One of the new resources soon to be open to students and staff includes a literary lounge. It will be a meeting place where visitors can have a cup of coffee and a snack, as well as read and relax.

PaPaGaYo is an important reserved space where students, staff, and the community, can get information and submission forms for the Chrysalis, literary contests, and literary events. Also posted, are up-to-date information on new creative writing and literature classes, and information on how to join the former Literary Society, now known as the Writer Guild.

Richard Yañez is seeking student participation for November’s Dia de Los Muertos celebrations. It has been called it the Altar of Stories, and its purpose is to create altars in dedication to writers to use as a springboard to cultivate a month of stories.

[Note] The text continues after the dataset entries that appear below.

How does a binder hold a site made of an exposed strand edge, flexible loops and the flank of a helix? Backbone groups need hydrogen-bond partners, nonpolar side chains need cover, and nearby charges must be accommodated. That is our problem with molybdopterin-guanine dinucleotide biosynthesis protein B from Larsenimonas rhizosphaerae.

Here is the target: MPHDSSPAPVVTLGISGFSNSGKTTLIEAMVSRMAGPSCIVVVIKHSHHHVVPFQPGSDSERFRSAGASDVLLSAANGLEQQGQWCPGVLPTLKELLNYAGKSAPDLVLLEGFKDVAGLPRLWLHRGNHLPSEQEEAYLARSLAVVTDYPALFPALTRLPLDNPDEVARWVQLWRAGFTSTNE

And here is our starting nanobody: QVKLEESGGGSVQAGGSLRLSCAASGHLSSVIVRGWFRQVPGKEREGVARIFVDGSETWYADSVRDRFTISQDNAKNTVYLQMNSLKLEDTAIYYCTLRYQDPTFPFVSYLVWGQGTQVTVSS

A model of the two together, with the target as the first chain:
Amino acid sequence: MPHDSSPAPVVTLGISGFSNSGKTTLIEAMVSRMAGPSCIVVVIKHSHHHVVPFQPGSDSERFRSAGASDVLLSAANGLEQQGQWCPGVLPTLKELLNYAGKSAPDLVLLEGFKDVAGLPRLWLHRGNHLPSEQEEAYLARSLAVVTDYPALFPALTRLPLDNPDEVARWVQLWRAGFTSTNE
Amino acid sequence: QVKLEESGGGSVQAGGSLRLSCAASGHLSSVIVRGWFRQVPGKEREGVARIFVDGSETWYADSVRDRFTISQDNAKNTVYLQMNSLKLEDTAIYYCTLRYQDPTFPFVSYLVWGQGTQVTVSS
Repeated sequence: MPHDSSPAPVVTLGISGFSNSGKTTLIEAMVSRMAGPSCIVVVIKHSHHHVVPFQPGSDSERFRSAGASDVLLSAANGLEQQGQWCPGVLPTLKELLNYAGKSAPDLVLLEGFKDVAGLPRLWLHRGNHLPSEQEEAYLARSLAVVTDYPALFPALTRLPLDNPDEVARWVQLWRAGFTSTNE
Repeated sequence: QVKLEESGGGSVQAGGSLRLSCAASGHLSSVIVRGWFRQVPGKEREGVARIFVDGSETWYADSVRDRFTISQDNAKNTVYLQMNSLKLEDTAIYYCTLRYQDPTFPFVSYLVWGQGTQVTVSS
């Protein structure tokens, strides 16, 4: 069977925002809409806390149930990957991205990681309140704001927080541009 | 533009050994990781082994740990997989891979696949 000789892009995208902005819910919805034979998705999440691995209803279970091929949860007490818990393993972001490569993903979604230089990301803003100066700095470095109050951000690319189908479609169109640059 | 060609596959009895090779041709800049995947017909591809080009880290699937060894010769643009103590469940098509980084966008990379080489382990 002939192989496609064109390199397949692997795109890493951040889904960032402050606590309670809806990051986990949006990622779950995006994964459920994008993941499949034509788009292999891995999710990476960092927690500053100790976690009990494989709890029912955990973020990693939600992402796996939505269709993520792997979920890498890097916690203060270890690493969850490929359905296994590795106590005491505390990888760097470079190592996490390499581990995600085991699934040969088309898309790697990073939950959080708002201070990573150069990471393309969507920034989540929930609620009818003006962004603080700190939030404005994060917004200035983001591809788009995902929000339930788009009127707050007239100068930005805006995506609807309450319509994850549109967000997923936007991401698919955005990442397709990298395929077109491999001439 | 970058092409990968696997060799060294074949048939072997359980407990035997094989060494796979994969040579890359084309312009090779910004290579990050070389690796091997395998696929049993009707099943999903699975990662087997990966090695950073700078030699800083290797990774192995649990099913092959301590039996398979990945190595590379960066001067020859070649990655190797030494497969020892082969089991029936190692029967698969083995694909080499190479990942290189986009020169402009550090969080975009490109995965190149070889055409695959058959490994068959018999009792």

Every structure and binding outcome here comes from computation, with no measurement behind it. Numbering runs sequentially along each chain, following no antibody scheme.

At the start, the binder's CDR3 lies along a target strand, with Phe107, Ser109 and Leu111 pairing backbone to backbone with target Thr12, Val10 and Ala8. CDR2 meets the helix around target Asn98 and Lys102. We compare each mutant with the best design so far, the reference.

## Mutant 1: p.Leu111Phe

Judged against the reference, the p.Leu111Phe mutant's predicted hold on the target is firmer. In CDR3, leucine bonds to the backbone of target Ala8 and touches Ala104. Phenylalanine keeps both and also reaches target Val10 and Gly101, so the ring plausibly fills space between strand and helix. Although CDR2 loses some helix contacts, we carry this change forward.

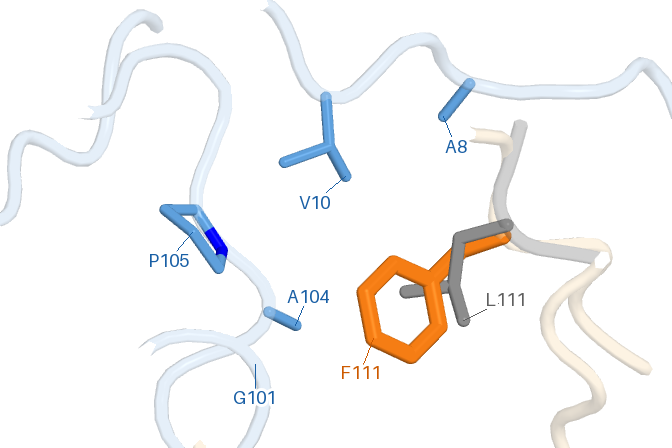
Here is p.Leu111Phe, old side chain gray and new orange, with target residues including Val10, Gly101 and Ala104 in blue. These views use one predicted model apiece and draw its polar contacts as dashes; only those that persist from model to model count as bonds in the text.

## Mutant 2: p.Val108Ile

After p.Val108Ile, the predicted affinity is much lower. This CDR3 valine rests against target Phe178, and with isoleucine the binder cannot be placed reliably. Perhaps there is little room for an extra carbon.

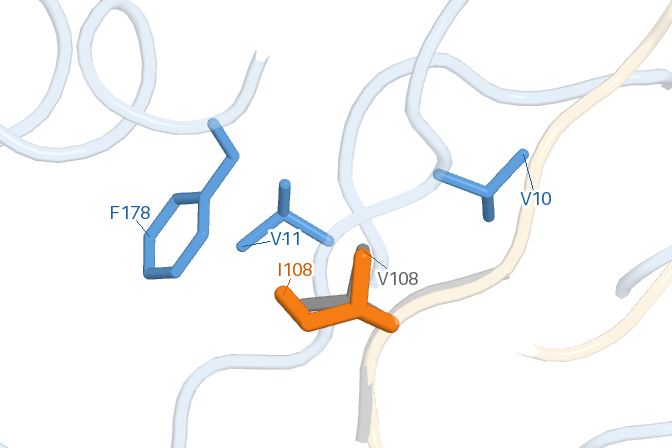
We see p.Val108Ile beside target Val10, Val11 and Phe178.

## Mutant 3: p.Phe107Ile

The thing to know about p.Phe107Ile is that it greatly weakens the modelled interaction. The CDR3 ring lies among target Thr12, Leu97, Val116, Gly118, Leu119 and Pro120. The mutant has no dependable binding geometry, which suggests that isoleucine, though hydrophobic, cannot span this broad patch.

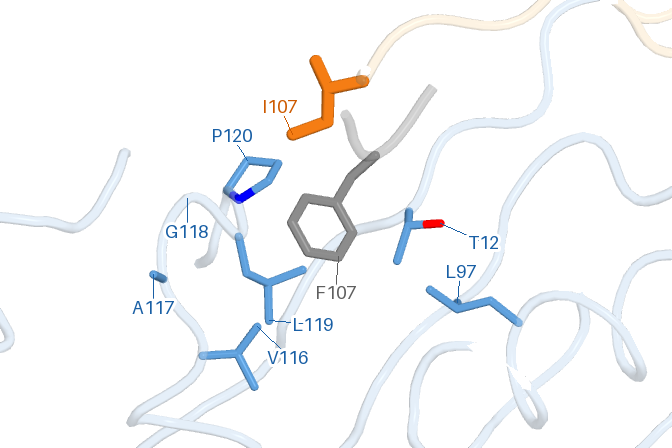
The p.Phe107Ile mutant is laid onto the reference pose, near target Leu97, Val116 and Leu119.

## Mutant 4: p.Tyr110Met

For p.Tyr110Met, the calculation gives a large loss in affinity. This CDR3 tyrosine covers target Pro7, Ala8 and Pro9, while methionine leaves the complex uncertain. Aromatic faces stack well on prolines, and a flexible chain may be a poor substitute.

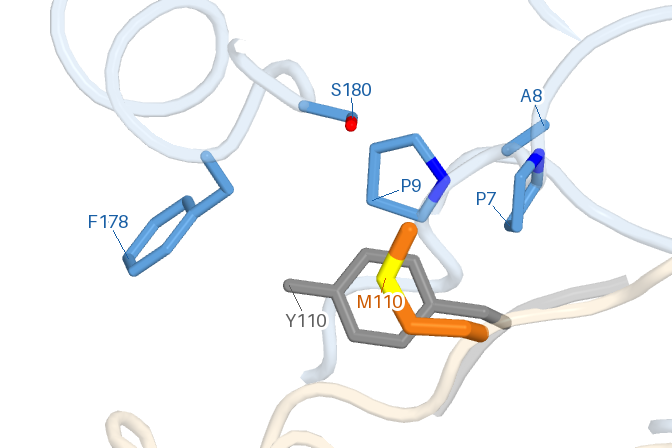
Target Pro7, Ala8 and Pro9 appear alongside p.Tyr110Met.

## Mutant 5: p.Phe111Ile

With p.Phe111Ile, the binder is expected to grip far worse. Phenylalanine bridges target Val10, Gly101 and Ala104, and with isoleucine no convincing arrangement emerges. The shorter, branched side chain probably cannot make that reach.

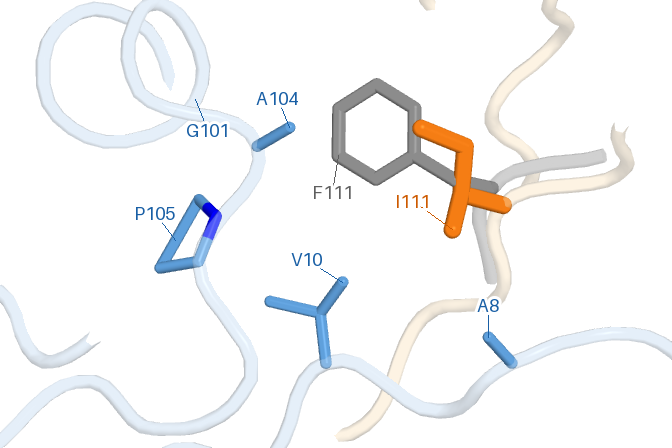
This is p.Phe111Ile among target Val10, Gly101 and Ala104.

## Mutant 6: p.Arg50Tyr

As part of Papagayo’s continuous effort to entertain students on literature as well as educate, many writers come from out of town to hold workshops and host readings. On Oct. 4 there was a writing workshop and book signing by Denise Chavez, a local writer from Las Cruces.

“The workshop was certainly an experience,” said Alex Rodriguez, a student from UTEP. An event called La Noche De Cultura soon followed at the Administrative Services Center.

Chavez read sections from her new book, A Taco Testimony: Meditations on Family, Food and Culture.